Task data:
━━━━━━━━━━━━━━━━━━━━

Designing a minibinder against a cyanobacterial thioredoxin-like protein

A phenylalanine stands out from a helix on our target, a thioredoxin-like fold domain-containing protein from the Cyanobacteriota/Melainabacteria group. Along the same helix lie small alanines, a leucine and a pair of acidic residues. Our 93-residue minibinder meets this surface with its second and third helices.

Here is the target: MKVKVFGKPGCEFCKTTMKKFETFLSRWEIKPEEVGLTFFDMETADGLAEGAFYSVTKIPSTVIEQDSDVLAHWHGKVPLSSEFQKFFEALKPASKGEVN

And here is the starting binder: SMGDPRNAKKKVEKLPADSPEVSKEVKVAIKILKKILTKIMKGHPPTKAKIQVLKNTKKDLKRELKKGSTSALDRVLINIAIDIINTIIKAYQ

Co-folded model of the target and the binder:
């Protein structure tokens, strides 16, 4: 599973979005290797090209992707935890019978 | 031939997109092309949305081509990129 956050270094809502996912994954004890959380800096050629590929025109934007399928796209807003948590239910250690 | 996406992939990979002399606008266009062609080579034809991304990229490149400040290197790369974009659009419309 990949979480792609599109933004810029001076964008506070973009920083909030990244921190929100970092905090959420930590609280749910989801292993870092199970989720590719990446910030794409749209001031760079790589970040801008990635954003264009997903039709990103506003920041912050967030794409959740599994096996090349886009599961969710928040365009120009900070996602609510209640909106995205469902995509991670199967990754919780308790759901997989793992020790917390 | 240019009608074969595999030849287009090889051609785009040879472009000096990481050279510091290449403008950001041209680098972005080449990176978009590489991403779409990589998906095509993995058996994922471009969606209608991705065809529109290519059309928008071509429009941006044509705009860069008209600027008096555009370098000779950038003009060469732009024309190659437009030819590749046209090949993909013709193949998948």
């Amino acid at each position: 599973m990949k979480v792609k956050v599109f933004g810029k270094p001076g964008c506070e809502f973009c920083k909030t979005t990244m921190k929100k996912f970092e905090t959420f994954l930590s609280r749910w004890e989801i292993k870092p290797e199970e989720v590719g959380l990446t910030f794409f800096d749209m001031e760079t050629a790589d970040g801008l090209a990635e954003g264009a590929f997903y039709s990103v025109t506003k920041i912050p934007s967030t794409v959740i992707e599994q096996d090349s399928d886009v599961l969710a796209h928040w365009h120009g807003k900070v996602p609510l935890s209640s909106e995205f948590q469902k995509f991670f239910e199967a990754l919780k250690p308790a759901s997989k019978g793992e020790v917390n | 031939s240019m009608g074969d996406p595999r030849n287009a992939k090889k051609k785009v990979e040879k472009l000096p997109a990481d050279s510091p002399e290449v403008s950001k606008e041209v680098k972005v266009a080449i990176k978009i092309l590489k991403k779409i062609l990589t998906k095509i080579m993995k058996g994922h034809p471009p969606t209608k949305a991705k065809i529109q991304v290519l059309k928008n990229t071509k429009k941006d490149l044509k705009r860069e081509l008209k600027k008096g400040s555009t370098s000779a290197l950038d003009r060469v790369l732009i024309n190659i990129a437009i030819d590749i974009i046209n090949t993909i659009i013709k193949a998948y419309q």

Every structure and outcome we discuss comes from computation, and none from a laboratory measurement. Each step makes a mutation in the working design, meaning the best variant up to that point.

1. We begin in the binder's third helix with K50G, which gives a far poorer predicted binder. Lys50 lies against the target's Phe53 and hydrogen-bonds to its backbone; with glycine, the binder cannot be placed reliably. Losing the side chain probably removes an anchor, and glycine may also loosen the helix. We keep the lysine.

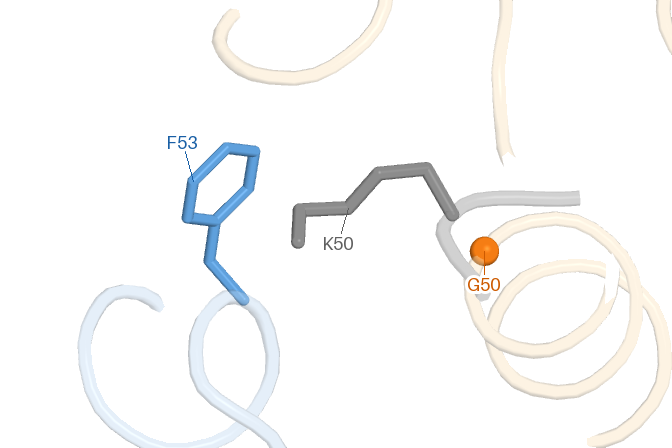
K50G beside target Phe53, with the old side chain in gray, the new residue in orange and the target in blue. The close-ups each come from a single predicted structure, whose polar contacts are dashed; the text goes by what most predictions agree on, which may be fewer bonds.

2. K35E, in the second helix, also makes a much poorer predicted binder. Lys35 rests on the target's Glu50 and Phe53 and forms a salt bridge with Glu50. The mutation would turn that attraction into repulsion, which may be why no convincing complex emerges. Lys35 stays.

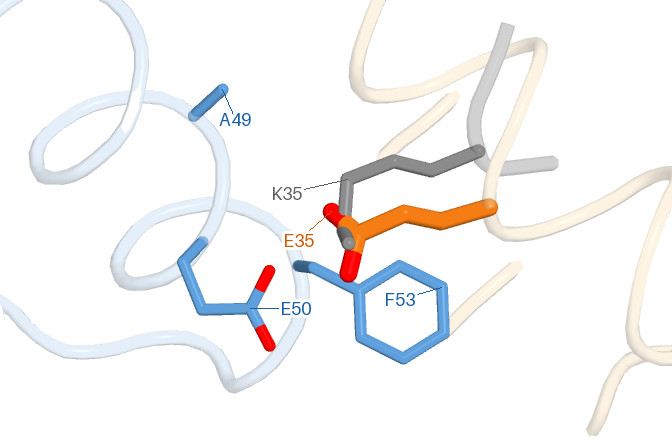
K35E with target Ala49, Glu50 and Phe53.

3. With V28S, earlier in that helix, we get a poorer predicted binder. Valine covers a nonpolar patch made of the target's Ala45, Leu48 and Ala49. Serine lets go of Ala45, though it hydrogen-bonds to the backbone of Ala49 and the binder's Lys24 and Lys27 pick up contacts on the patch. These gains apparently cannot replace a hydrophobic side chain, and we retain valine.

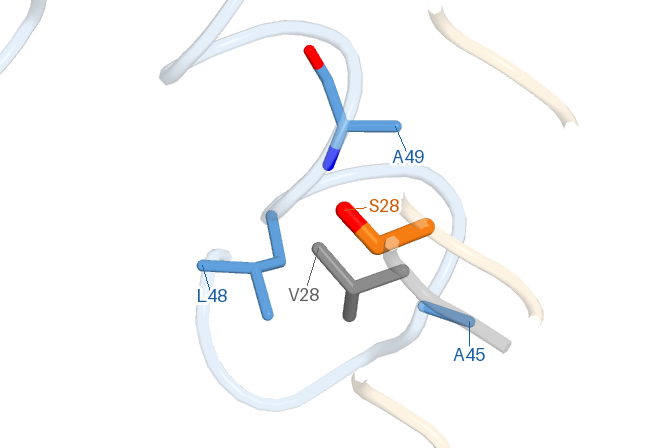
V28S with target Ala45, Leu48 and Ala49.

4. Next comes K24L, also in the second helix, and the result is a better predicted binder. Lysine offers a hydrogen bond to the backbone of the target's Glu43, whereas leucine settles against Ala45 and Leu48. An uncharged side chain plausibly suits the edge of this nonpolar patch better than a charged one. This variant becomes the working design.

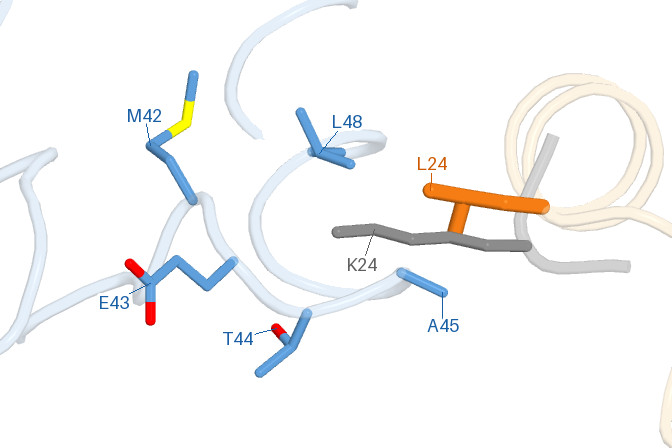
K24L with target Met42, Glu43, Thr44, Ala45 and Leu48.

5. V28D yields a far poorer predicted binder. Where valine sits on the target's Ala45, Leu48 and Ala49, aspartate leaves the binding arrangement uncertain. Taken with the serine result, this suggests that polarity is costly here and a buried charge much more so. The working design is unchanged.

━━━━━━━━━━━━━━━━━━━━

Reproduce each entry word for word and cut the images.

Designing a minibinder against a cyanobacterial thioredoxin-like protein

A phenylalanine stands out from a helix on our target, a thioredoxin-like fold domain-containing protein from the Cyanobacteriota/Melainabacteria group. Along the same helix lie small alanines, a leucine and a pair of acidic residues. Our 93-residue minibinder meets this surface with its second and third helices.

Here is the target: MKVKVFGKPGCEFCKTTMKKFETFLSRWEIKPEEVGLTFFDMETADGLAEGAFYSVTKIPSTVIEQDSDVLAHWHGKVPLSSEFQKFFEALKPASKGEVN

And here is the starting binder: SMGDPRNAKKKVEKLPADSPEVSKEVKVAIKILKKILTKIMKGHPPTKAKIQVLKNTKKDLKRELKKGSTSALDRVLINIAIDIINTIIKAYQ

Co-folded model of the target and the binder:
């Protein structure tokens, strides 16, 4: 599973979005290797090209992707935890019978 | 031939997109092309949305081509990129 956050270094809502996912994954004890959380800096050629590929025109934007399928796209807003948590239910250690 | 996406992939990979002399606008266009062609080579034809991304990229490149400040290197790369974009659009419309 990949979480792609599109933004810029001076964008506070973009920083909030990244921190929100970092905090959420930590609280749910989801292993870092199970989720590719990446910030794409749209001031760079790589970040801008990635954003264009997903039709990103506003920041912050967030794409959740599994096996090349886009599961969710928040365009120009900070996602609510209640909106995205469902995509991670199967990754919780308790759901997989793992020790917390 | 240019009608074969595999030849287009090889051609785009040879472009000096990481050279510091290449403008950001041209680098972005080449990176978009590489991403779409990589998906095509993995058996994922471009969606209608991705065809529109290519059309928008071509429009941006044509705009860069008209600027008096555009370098000779950038003009060469732009024309190659437009030819590749046209090949993909013709193949998948």
């Amino acid at each position: 599973m990949k979480v792609k956050v599109f933004g810029k270094p001076g964008c506070e809502f973009c920083k909030t979005t990244m921190k929100k996912f970092e905090t959420f994954l930590s609280r749910w004890e989801i292993k870092p290797e199970e989720v590719g959380l990446t910030f794409f800096d749209m001031e760079t050629a790589d970040g801008l090209a990635e954003g264009a590929f997903y039709s990103v025109t506003k920041i912050p934007s967030t794409v959740i992707e599994q096996d090349s399928d886009v599961l969710a796209h928040w365009h120009g807003k900070v996602p609510l935890s209640s909106e995205f948590q469902k995509f991670f239910e199967a990754l919780k250690p308790a759901s997989k019978g793992e020790v917390n | 031939s240019m009608g074969d996406p595999r030849n287009a992939k090889k051609k785009v990979e040879k472009l000096p997109a990481d050279s510091p002399e290449v403008s950001k606008e041209v680098k972005v266009a080449i990176k978009i092309l590489k991403k779409i062609l990589t998906k095509i080579m993995k058996g994922h034809p471009p969606t209608k949305a991705k065809i529109q991304v290519l059309k928008n990229t071509k429009k941006d490149l044509k705009r860069e081509l008209k600027k008096g400040s555009t370098s000779a290197l950038d003009r060469v790369l732009i024309n190659i990129a437009i030819d590749i974009i046209n090949t993909i659009i013709k193949a998948y419309q």

Every structure and outcome we discuss comes from computation, and none from a laboratory measurement. Each step makes a mutation in the working design, meaning the best variant up to that point.

1. We begin in the binder's third helix with K50G, which gives a far poorer predicted binder. Lys50 lies against the target's Phe53 and hydrogen-bonds to its backbone; with glycine, the binder cannot be placed reliably. Losing the side chain probably removes an anchor, and glycine may also loosen the helix. We keep the lysine.

K50G beside target Phe53, with the old side chain in gray, the new residue in orange and the target in blue. The close-ups each come from a single predicted structure, whose polar contacts are dashed; the text goes by what most predictions agree on, which may be fewer bonds.

2. K35E, in the second helix, also makes a much poorer predicted binder. Lys35 rests on the target's Glu50 and Phe53 and forms a salt bridge with Glu50. The mutation would turn that attraction into repulsion, which may be why no convincing complex emerges. Lys35 stays.

K35E with target Ala49, Glu50 and Phe53.

3. With V28S, earlier in that helix, we get a poorer predicted binder. Valine covers a nonpolar patch made of the target's Ala45, Leu48 and Ala49. Serine lets go of Ala45, though it hydrogen-bonds to the backbone of Ala49 and the binder's Lys24 and Lys27 pick up contacts on the patch. These gains apparently cannot replace a hydrophobic side chain, and we retain valine.

V28S with target Ala45, Leu48 and Ala49.

4. Next comes K24L, also in the second helix, and the result is a better predicted binder. Lysine offers a hydrogen bond to the backbone of the target's Glu43, whereas leucine settles against Ala45 and Leu48. An uncharged side chain plausibly suits the edge of this nonpolar patch better than a charged one. This variant becomes the working design.

K24L with target Met42, Glu43, Thr44, Ala45 and Leu48.

5. V28D yields a far poorer predicted binder. Where valine sits on the target's Ala45, Leu48 and Ala49, aspartate leaves the binding arrangement uncertain. Taken with the serine result, this suggests that polarity is costly here and a buried charge much more so. The working design is unchanged.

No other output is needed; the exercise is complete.